2. Makanan yang Banyak Mengandung Garam
Makanan yang tinggi garam bisa sama berbahayanya dengan makanan tinggi gula. Terlalu banyak mengkonsumsi makanan yang banyak mengandung garam bisa menarik air ke dalam pembuluh darah.
Volume darah yang mengalir jadi meningkat. Akibatnya, tekanan darah juga turut meningkat. Menurut American Heart Association, konsumsi garam sebaiknya tidak boleh melebihi 2.300 mg dalam satu hari.
Angka tersebut setara dengan satu sendok teh garam. Namun untuk orang-orang yang berisiko hipertensi, batasannya lebih rendah, yakni di angka 1.500 mg per hari. Makanan tinggi garam sendiri biasanya dijumpai pada snack kemasan, makanan kaleng dan makanan olahan.
Jadi kalau ingin makan camilan atau makanan olahan, jangan lupa perhatikan kandungan gizinya. Pastikan kadar garamnya tidak terlalu tinggi.

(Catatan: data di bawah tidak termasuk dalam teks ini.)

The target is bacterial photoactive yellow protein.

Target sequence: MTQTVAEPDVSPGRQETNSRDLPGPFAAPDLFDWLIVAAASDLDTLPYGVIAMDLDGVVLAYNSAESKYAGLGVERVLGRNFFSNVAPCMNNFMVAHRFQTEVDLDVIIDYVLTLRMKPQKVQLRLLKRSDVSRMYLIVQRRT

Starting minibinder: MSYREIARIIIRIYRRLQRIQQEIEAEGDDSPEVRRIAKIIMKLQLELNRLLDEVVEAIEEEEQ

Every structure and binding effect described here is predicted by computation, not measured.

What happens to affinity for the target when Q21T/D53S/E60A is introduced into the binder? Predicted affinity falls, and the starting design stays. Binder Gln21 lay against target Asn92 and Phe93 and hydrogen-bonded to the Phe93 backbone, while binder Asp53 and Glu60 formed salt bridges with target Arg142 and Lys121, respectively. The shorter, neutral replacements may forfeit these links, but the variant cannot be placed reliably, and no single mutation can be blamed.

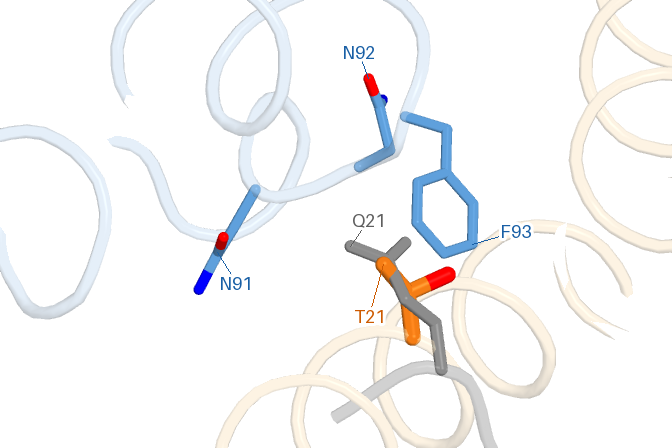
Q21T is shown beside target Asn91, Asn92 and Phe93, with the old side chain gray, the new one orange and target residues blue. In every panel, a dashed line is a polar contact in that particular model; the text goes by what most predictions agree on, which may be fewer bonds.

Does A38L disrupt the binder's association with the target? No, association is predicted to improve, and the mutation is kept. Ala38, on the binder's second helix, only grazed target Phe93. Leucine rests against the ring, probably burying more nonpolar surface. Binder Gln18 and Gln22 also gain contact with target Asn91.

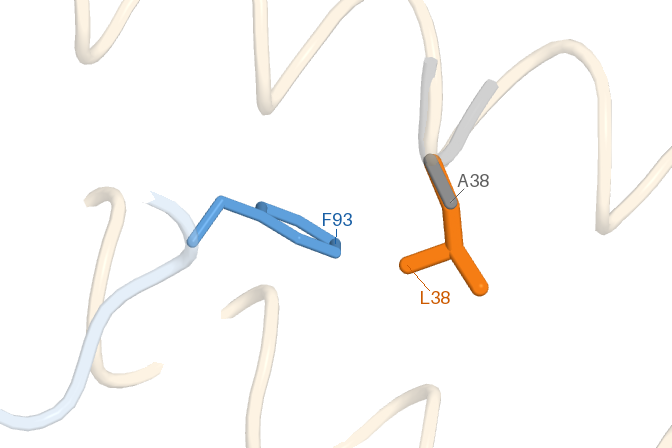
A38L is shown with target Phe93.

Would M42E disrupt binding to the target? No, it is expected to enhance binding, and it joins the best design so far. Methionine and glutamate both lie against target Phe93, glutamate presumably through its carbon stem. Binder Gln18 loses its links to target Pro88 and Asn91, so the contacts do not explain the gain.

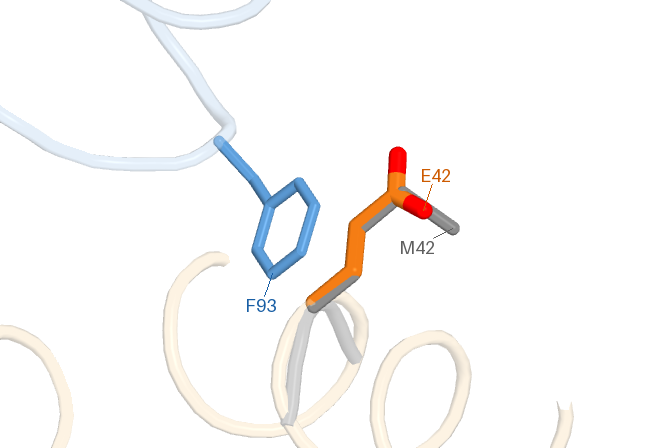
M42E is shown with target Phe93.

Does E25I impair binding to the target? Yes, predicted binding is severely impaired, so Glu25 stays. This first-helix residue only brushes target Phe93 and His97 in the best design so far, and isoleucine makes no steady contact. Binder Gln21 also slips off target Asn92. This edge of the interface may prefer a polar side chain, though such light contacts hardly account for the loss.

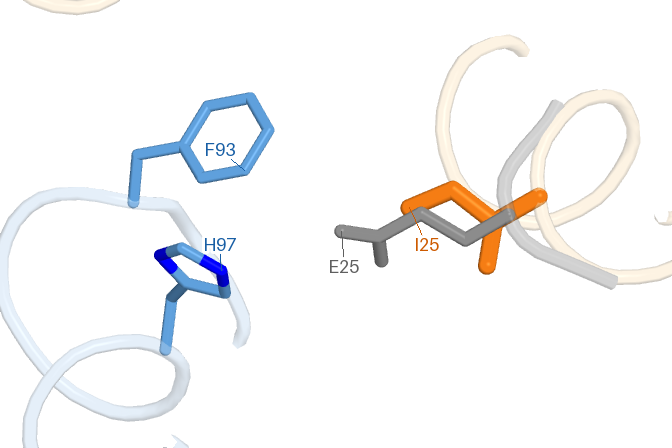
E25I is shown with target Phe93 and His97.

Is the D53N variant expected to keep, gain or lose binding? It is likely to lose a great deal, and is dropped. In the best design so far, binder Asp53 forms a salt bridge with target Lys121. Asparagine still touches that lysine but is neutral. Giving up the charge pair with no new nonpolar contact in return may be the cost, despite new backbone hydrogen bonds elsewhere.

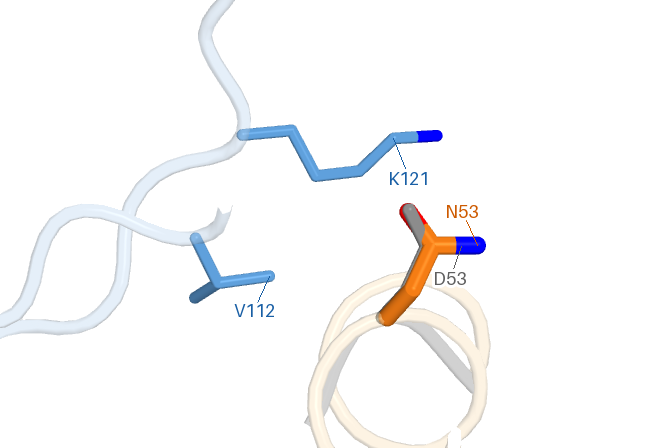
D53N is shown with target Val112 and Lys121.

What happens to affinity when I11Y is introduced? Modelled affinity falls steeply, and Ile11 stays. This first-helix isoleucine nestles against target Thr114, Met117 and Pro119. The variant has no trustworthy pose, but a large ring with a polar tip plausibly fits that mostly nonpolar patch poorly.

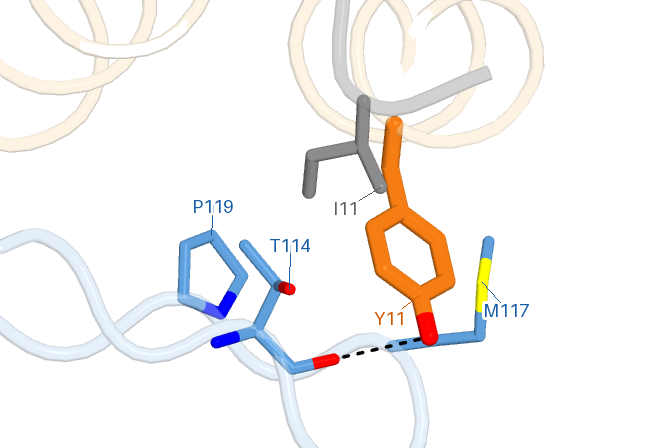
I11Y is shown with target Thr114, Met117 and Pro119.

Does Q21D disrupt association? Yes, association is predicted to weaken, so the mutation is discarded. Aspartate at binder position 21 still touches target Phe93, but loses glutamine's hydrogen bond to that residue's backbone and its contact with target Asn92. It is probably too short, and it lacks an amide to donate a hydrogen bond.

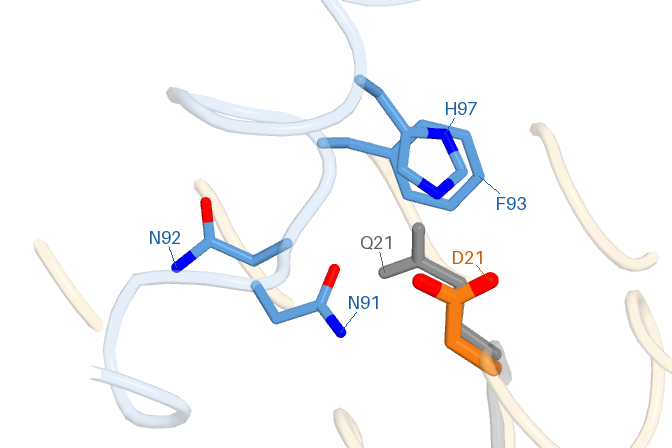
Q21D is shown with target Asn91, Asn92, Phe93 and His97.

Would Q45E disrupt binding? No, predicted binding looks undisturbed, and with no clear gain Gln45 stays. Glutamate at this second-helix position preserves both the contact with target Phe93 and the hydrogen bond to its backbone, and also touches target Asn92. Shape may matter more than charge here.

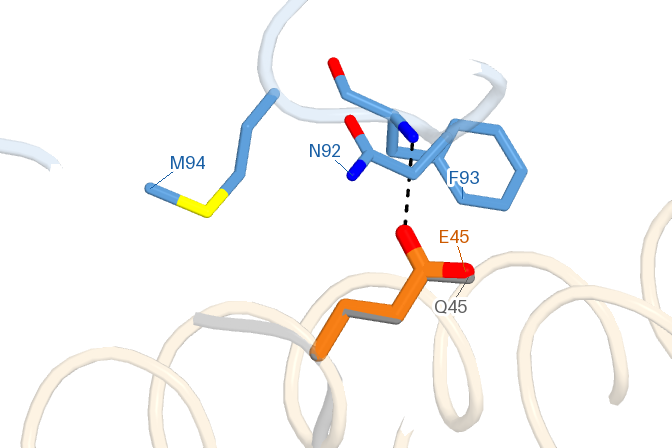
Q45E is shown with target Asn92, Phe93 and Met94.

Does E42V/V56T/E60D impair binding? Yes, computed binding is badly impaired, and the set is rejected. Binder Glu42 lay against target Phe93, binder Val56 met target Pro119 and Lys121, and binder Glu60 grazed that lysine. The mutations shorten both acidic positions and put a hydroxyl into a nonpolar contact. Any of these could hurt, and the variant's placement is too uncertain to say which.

Selain itu perhatikan juga kadar sodium klorida, MSG, NaCl, baking powder atau disodium fosfat di dalamnya tidak terlalu tinggi.
3. Makanan Berlemak
Gorengan dan makanan yang digoreng adalah contoh lain dari makanan penyebab tensi tinggi yang juga patut diwaspadai. Makanan yang digoreng banyak mengandung lemak jenuh. Jenis lemak ini juga turut bertanggung jawab menyebabkan kadar kolesterol melonjak. Kolesterol sebenarnya dibutuhkan oleh tubuh untuk menjaga kesehatan sel tubuh dan membentuk hormon tertentu.